I understand from this post :Help with saving .wav file to SDCard
that I should be trying to replace the client.write function with a similar DMA transfer to the SD card but I have so far been unable to produce this…

case STATE_RUNNING:
		if (DMA_GetFlagStatus(DMA2_Stream0, DMA_FLAG_HTIF0)) {
		    DMA_ClearFlag(DMA2_Stream0, DMA_FLAG_HTIF0);
		    sendBuf = samples;
		}
		if (DMA_GetFlagStatus(DMA2_Stream0, DMA_FLAG_TCIF0)) {
		    DMA_ClearFlag(DMA2_Stream0, DMA_FLAG_TCIF0);
		    sendBuf = &samples[SAMPLE_BUF_SIZE / 2];
		}

		if (sendBuf != NULL) {
			// There is a sample buffer to send

			// Average the pairs of samples
			for(size_t ii = 0, jj = 0; ii < SAMPLE_BUF_SIZE / 2; ii += 2, jj++) {
				uint32_t sum = (uint32_t)sendBuf[ii] + (uint32_t)sendBuf[ii + 1];
				sendBuf[jj] = (uint16_t)(sum / 2);
			}

			// Send here. We're actually sending 1/4 of the samples here, 1/2 of the
			// samples buffer, and we've averaged each pair of samples, but the samples
			// are 16 bits and client.write() takes bytes, so only / 2 here
			int count = client.write((uint8_t *)sendBuf, SAMPLE_BUF_SIZE / 2);
			if (count == SAMPLE_BUF_SIZE / 2) {
				// Success
			}
			else
			if (count == -16) {
				// TCP Buffer full
				Serial.printlnf("buffer full, discarding");
			}
			else {
				// Error
				Serial.printlnf("error writing %d", count);
				state = STATE_FINISH;
			}
		}

		if (millis() - recordingStart >= MAX_RECORDING_LENGTH_MS) {
			state = STATE_FINISH;
		}
		break;

If anyone could offer some guidance/assistance on this it would be much appreciated.

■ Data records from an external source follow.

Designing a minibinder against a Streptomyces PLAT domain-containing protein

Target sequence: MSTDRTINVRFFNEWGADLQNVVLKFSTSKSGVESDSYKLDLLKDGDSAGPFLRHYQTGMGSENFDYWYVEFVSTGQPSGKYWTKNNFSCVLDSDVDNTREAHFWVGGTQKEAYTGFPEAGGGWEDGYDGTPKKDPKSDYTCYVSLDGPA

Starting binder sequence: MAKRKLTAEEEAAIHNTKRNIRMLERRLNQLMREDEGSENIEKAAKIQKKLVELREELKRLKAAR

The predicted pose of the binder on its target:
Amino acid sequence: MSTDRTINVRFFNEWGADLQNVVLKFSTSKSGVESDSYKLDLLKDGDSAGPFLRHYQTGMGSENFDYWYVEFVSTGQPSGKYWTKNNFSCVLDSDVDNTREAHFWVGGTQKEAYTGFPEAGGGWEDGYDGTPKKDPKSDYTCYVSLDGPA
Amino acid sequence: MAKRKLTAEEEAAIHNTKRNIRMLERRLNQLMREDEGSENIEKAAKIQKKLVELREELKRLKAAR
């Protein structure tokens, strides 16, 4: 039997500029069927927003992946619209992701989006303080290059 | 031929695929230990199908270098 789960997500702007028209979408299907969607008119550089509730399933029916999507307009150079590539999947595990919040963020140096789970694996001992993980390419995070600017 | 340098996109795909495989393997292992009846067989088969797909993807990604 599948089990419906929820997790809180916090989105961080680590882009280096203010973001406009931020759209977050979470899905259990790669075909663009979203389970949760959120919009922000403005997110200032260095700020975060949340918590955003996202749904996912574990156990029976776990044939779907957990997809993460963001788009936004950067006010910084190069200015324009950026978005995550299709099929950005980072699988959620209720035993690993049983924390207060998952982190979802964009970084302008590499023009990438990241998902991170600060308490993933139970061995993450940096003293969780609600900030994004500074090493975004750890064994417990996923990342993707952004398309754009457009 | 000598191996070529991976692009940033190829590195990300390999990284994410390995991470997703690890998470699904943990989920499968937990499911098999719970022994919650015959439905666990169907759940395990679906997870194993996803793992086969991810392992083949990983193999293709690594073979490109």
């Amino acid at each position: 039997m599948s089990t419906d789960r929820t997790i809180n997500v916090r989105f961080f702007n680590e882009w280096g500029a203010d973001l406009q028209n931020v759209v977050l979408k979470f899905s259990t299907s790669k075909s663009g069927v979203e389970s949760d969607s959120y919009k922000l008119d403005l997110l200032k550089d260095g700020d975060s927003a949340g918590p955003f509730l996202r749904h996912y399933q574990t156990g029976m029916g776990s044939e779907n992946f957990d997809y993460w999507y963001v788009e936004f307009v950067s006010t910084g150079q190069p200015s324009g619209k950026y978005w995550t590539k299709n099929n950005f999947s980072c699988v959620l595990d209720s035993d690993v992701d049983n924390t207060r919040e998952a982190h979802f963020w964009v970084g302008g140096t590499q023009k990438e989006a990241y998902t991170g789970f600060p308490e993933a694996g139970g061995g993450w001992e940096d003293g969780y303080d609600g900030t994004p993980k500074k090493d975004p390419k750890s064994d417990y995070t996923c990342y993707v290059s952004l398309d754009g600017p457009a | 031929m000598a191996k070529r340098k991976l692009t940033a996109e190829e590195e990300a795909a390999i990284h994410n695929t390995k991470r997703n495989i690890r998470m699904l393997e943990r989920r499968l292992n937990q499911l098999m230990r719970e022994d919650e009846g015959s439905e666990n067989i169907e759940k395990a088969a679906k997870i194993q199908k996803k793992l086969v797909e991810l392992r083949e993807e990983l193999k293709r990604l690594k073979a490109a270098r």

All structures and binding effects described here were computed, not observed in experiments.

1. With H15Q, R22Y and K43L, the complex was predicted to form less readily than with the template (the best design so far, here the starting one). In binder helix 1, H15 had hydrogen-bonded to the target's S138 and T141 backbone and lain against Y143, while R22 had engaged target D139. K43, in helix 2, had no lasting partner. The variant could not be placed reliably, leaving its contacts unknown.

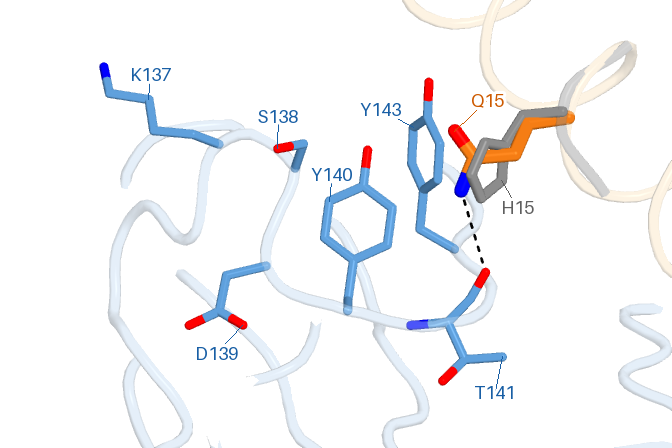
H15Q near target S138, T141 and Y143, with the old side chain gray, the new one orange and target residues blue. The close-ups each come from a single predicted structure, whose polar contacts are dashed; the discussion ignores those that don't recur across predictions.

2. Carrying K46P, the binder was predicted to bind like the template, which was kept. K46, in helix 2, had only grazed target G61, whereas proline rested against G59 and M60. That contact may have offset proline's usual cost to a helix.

As some further background:

I require a sampling rate of around 20kHz + but at the moment any rate will be good.
Eventually I would like to save this output as a .wav file on connected SD card using SdFat library
I am using Particle Photon with an ADMP401 microphone

Have you put any more effort into this?

Hi ScruffR,

Yes, thank you for your help I just needed to work through it a bit. I have moved onto writing the wav header and now have two separate programs which record the data stream and write the header… Just working on getting them to work together now but I feel like I am close to outputting a .wav file. Thanks for your assistance!

Good to hear, you got unstuck
Have you seen my post on your other thread?